_Task requirements_
In the material below, the lines between the one holding "Binder p.Ile53Tyr beside" and the one holding "## Round 5: positions 15, 16 and 21", inclusive, are to be set down word for word. Pictures stay out.

+++

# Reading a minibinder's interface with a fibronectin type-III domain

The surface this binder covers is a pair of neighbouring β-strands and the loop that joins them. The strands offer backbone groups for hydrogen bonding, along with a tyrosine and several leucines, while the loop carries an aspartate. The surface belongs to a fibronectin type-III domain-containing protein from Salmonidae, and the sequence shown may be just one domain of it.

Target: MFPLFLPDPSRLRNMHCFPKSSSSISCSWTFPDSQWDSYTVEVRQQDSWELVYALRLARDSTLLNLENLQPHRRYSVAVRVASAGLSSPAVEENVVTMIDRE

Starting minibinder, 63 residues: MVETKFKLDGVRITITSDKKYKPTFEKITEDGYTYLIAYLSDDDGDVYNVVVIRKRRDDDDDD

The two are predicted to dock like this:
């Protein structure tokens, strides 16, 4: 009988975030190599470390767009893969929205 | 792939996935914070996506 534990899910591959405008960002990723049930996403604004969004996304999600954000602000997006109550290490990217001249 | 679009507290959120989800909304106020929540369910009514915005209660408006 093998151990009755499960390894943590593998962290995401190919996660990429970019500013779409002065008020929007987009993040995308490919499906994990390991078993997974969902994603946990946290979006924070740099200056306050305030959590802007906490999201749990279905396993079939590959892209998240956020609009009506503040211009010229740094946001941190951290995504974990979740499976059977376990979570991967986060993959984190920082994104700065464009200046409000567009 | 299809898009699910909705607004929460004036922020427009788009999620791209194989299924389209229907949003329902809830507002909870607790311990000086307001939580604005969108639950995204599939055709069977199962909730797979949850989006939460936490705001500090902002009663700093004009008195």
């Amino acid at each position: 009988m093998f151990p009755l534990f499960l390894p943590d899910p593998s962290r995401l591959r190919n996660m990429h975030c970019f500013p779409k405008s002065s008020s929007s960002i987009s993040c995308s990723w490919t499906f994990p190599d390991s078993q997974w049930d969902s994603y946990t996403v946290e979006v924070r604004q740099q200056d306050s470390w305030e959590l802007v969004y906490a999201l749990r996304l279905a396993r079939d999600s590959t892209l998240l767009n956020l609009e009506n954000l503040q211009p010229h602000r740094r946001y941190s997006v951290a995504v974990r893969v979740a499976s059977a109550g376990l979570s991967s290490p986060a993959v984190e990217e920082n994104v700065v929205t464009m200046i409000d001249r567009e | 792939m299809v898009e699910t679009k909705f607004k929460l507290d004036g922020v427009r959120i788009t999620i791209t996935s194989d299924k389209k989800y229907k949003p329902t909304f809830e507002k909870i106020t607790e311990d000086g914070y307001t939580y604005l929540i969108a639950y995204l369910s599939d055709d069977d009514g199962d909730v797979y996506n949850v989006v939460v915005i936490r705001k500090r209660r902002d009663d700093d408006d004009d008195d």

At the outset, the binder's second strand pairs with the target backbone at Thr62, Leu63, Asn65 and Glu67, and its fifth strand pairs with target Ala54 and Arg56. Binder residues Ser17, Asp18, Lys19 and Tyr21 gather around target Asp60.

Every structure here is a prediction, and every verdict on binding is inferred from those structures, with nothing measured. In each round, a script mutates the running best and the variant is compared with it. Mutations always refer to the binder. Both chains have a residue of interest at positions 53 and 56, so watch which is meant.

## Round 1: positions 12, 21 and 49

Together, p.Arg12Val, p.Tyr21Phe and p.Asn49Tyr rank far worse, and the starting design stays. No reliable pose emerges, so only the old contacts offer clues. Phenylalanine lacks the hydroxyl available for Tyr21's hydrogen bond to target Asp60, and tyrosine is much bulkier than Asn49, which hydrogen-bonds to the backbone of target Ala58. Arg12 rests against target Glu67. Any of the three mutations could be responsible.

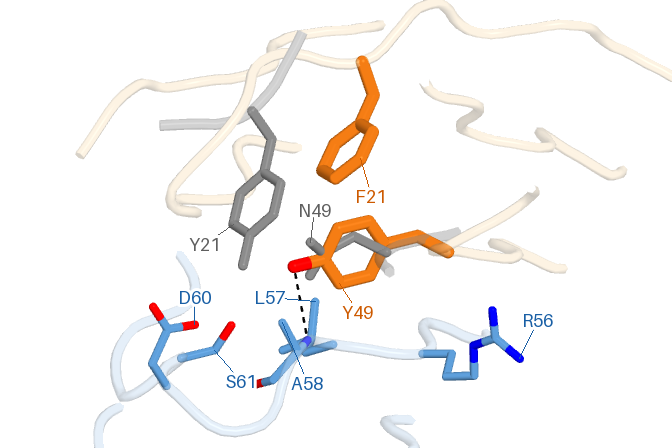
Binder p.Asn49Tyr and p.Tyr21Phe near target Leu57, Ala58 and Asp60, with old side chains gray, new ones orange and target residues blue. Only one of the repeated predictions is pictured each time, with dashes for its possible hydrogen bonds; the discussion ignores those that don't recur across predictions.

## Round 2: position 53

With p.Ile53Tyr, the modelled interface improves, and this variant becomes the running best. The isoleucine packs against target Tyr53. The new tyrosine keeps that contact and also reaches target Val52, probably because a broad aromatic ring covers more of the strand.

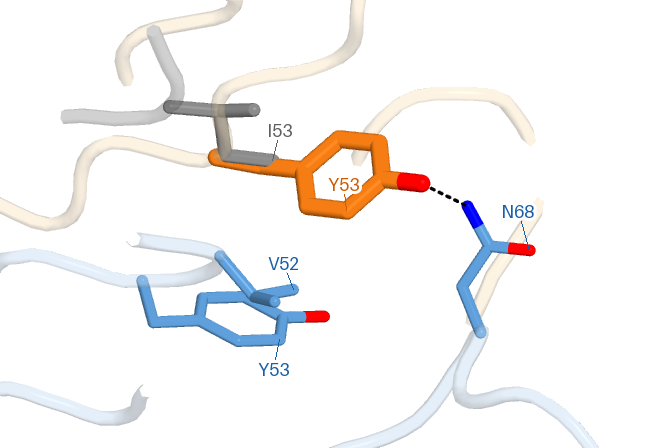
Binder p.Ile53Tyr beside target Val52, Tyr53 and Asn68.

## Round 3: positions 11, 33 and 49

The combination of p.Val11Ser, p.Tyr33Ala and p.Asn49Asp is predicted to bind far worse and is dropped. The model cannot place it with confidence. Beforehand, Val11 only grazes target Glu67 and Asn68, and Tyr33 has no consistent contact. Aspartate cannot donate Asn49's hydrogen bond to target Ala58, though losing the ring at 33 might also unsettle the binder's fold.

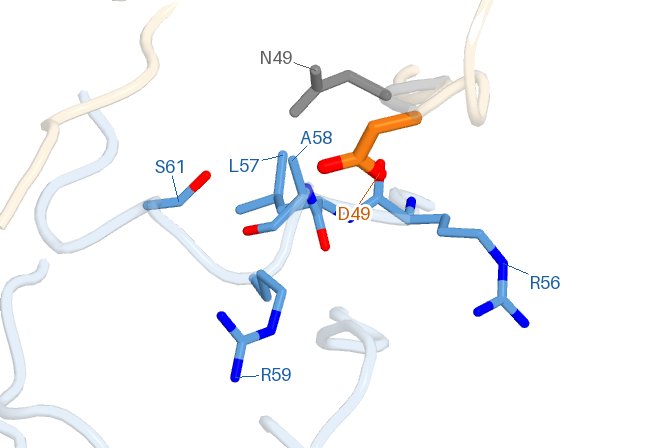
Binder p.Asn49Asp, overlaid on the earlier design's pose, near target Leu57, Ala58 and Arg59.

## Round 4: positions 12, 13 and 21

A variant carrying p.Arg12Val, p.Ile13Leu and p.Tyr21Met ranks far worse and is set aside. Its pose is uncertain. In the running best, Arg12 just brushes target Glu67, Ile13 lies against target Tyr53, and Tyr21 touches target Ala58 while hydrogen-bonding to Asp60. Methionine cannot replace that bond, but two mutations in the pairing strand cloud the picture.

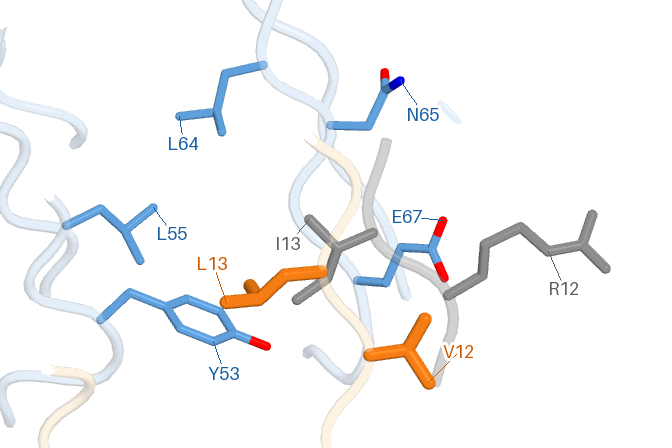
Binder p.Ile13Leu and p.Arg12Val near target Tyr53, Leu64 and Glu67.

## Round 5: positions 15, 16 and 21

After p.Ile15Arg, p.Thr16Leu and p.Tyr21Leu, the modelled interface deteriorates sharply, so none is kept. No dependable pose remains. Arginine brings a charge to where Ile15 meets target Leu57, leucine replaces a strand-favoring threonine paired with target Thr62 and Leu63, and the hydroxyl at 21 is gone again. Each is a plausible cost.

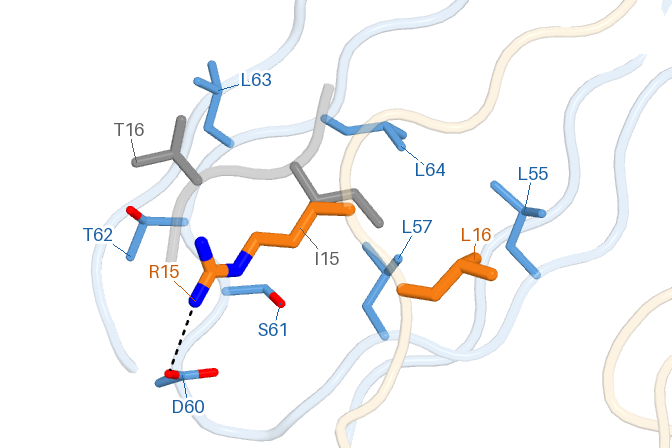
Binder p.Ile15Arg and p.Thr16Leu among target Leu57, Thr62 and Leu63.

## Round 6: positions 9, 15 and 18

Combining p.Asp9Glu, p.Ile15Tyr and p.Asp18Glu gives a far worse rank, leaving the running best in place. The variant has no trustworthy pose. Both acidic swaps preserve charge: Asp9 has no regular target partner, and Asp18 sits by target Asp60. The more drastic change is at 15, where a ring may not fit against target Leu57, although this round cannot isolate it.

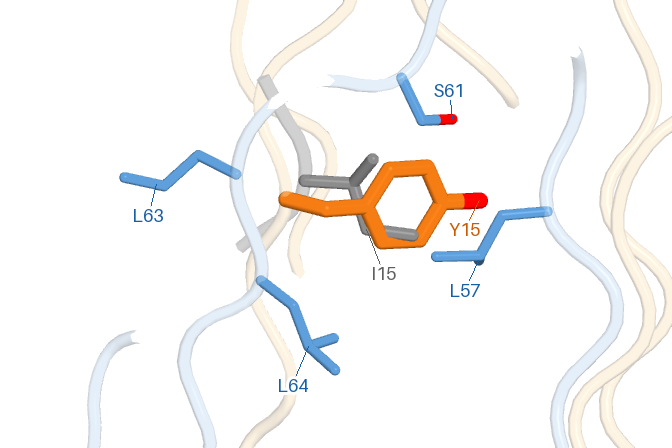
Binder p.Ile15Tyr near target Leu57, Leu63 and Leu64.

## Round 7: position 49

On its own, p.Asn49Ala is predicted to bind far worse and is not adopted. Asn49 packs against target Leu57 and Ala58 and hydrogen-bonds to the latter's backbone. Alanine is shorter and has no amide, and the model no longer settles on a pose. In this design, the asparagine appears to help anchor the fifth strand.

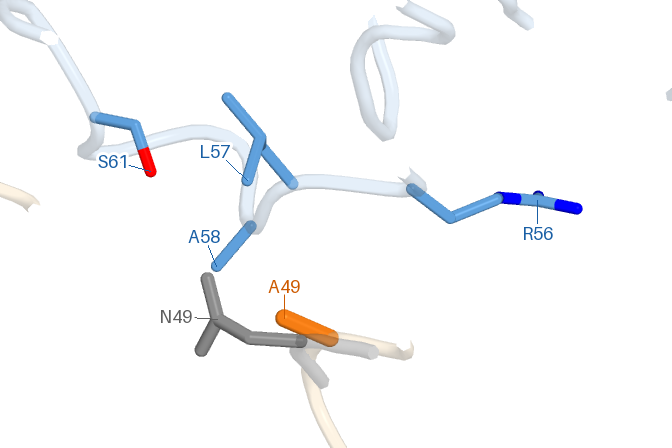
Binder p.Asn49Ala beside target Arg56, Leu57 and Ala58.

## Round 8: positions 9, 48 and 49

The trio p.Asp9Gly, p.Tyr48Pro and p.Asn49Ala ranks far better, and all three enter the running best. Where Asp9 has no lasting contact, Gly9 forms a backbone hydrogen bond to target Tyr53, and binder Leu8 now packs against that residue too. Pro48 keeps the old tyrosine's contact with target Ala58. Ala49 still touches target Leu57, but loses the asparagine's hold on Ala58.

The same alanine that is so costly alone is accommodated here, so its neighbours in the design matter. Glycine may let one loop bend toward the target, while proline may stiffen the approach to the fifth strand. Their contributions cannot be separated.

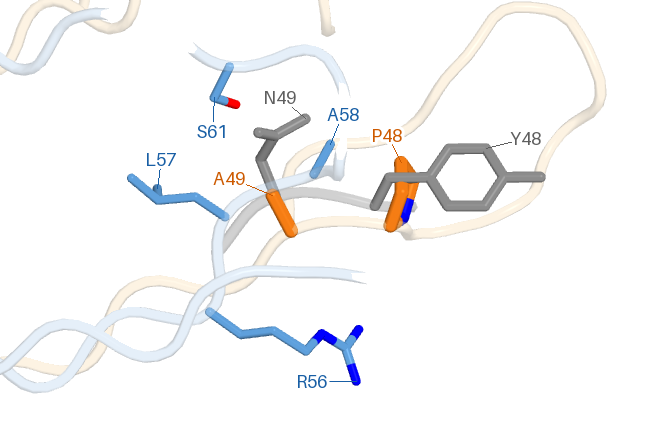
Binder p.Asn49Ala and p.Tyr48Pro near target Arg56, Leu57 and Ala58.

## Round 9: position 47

+++

_Exercise response_
Binder p.Ile53Tyr beside target Val52, Tyr53 and Asn68.

## Round 3: positions 11, 33 and 49

The combination of p.Val11Ser, p.Tyr33Ala and p.Asn49Asp is predicted to bind far worse and is dropped. The model cannot place it with confidence. Beforehand, Val11 only grazes target Glu67 and Asn68, and Tyr33 has no consistent contact. Aspartate cannot donate Asn49's hydrogen bond to target Ala58, though losing the ring at 33 might also unsettle the binder's fold.

Binder p.Asn49Asp, overlaid on the earlier design's pose, near target Leu57, Ala58 and Arg59.

## Round 4: positions 12, 13 and 21

A variant carrying p.Arg12Val, p.Ile13Leu and p.Tyr21Met ranks far worse and is set aside. Its pose is uncertain. In the running best, Arg12 just brushes target Glu67, Ile13 lies against target Tyr53, and Tyr21 touches target Ala58 while hydrogen-bonding to Asp60. Methionine cannot replace that bond, but two mutations in the pairing strand cloud the picture.

Binder p.Ile13Leu and p.Arg12Val near target Tyr53, Leu64 and Glu67.

## Round 5: positions 15, 16 and 21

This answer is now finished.